> Aim of the exercise
What lines below contain the word "associated"? Please pull each one out.

> Data to process
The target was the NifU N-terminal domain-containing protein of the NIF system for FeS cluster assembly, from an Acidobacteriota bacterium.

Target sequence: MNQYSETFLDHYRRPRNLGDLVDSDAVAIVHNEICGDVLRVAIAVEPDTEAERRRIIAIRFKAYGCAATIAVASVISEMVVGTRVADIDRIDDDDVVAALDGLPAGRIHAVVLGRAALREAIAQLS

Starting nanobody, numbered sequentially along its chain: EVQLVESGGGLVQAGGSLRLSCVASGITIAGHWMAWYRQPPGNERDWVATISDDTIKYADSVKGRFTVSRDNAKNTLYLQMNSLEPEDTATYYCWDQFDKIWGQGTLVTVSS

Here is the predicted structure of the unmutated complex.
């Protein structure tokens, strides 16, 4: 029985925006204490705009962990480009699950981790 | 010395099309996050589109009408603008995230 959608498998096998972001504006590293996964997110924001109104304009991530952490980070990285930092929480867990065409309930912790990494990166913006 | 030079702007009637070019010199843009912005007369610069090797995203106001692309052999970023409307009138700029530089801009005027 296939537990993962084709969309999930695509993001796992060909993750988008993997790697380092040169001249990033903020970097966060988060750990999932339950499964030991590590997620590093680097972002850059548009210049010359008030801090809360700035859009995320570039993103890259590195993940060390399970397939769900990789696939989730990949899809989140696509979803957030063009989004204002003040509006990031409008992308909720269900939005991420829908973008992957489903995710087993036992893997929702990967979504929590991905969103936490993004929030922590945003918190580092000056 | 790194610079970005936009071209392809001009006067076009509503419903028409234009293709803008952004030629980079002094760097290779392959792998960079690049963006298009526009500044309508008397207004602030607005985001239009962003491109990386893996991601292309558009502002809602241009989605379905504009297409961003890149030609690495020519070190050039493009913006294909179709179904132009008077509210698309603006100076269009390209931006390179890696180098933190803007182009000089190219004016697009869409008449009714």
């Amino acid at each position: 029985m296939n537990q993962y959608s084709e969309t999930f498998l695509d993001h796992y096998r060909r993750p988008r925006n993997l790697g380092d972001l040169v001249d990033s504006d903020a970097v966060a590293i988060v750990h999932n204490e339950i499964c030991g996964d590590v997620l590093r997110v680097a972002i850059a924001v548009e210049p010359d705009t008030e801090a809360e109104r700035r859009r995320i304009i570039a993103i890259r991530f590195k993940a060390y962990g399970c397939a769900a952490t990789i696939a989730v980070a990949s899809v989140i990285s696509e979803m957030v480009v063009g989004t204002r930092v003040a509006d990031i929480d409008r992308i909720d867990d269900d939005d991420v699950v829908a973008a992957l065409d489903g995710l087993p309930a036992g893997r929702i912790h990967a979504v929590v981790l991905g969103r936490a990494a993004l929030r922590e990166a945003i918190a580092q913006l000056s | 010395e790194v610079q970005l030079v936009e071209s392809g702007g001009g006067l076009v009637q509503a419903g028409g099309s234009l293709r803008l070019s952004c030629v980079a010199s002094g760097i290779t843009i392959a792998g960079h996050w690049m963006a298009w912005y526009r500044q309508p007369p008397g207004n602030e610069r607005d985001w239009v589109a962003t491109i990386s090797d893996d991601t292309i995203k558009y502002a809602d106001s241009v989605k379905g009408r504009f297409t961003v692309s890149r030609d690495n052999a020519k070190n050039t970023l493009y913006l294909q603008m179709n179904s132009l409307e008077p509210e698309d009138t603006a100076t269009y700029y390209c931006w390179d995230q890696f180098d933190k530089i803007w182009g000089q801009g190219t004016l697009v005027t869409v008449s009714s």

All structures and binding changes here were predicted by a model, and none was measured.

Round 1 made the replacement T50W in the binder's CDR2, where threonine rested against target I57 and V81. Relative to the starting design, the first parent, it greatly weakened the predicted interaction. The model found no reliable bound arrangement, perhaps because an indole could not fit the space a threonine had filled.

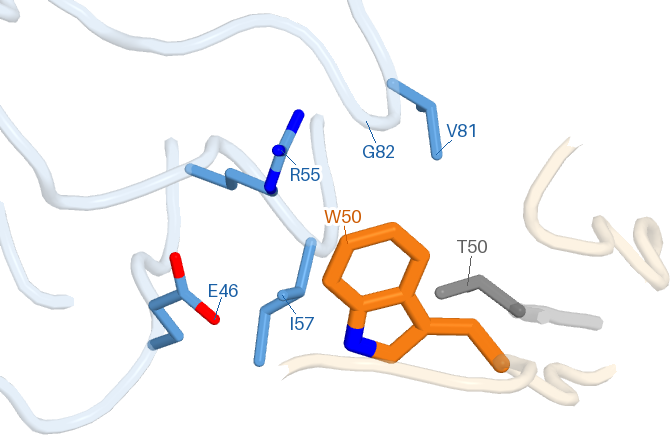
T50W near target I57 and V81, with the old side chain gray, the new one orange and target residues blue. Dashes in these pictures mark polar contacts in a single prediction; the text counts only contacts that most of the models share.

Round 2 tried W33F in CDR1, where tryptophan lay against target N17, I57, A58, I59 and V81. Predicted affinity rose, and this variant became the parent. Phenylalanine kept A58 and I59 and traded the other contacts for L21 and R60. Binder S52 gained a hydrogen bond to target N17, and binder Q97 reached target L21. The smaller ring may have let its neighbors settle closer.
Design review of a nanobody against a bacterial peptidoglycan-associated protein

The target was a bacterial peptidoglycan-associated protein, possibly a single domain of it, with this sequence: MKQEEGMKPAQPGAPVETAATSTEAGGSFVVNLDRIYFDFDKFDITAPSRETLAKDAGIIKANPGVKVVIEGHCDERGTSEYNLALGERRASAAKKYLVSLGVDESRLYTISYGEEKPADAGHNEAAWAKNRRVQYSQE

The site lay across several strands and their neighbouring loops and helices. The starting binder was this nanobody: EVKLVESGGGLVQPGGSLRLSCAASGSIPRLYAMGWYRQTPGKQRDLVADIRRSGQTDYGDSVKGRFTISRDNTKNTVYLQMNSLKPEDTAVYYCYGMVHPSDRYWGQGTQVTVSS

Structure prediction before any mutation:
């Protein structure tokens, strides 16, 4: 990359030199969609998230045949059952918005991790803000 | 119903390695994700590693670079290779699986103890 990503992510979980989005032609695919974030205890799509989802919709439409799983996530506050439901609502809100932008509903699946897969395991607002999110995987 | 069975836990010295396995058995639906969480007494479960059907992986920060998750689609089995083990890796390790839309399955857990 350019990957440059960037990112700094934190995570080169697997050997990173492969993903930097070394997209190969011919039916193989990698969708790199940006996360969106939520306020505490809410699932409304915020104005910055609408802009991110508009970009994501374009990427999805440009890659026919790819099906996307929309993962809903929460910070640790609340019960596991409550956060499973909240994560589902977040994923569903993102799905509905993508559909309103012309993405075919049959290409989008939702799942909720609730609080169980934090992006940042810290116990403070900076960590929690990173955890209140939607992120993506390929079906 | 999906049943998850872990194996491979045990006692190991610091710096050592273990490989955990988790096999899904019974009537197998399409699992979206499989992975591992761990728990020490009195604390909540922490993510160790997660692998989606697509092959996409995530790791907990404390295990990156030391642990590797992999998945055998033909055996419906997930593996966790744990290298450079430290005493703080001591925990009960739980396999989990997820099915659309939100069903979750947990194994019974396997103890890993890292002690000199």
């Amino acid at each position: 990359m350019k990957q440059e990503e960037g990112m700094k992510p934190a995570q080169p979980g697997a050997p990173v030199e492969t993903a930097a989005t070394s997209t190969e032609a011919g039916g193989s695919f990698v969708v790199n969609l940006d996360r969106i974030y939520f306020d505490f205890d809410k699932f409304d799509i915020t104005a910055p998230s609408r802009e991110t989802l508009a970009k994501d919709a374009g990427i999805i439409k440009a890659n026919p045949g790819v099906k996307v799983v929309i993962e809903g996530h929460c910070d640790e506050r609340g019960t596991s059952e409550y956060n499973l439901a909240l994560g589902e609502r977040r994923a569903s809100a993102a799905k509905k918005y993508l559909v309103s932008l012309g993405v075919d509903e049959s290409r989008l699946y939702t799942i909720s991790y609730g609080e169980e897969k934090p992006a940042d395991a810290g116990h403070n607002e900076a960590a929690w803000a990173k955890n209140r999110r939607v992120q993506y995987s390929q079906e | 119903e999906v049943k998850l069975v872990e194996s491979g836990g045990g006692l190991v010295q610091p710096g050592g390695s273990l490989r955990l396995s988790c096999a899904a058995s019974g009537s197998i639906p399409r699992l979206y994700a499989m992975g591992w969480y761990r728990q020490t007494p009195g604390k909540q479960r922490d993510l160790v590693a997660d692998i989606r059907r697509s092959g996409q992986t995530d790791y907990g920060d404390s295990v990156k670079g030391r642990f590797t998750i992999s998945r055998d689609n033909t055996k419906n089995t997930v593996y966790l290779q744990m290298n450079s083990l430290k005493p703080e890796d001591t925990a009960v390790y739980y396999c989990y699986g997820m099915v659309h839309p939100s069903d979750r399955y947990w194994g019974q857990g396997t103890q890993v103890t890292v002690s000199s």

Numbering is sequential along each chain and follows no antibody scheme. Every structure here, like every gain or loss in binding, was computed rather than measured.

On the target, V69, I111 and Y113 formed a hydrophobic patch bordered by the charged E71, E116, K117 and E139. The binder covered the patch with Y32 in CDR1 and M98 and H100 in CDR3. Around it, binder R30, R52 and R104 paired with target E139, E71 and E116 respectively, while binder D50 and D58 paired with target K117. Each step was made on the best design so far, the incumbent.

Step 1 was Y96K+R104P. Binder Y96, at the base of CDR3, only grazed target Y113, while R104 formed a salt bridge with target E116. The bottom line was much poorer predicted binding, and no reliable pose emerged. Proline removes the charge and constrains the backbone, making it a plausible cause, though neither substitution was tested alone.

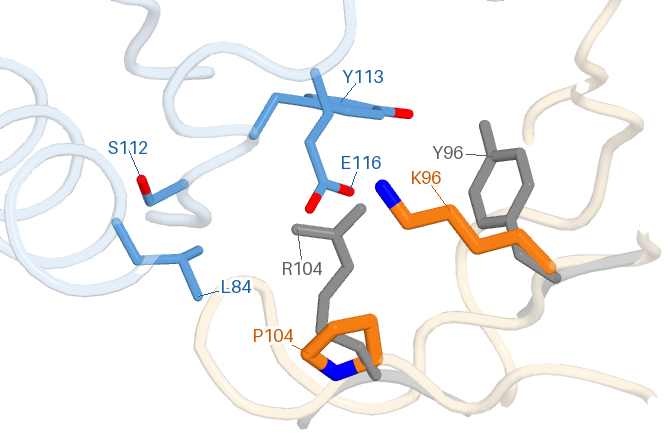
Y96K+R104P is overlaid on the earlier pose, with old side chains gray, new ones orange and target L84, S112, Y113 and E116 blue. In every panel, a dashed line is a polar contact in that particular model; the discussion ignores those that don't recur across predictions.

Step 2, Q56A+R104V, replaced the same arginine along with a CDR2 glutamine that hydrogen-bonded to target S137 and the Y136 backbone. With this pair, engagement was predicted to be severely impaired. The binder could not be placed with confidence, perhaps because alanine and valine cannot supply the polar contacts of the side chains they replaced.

> Answer area
Design review of a nanobody against a bacterial peptidoglycan-associated protein
The target was a bacterial peptidoglycan-associated protein, possibly a single domain of it, with this sequence: MKQEEGMKPAQPGAPVETAATSTEAGGSFVVNLDRIYFDFDKFDITAPSRETLAKDAGIIKANPGVKVVIEGHCDERGTSEYNLALGERRASAAKKYLVSLGVDESRLYTISYGEEKPADAGHNEAAWAKNRRVQYSQE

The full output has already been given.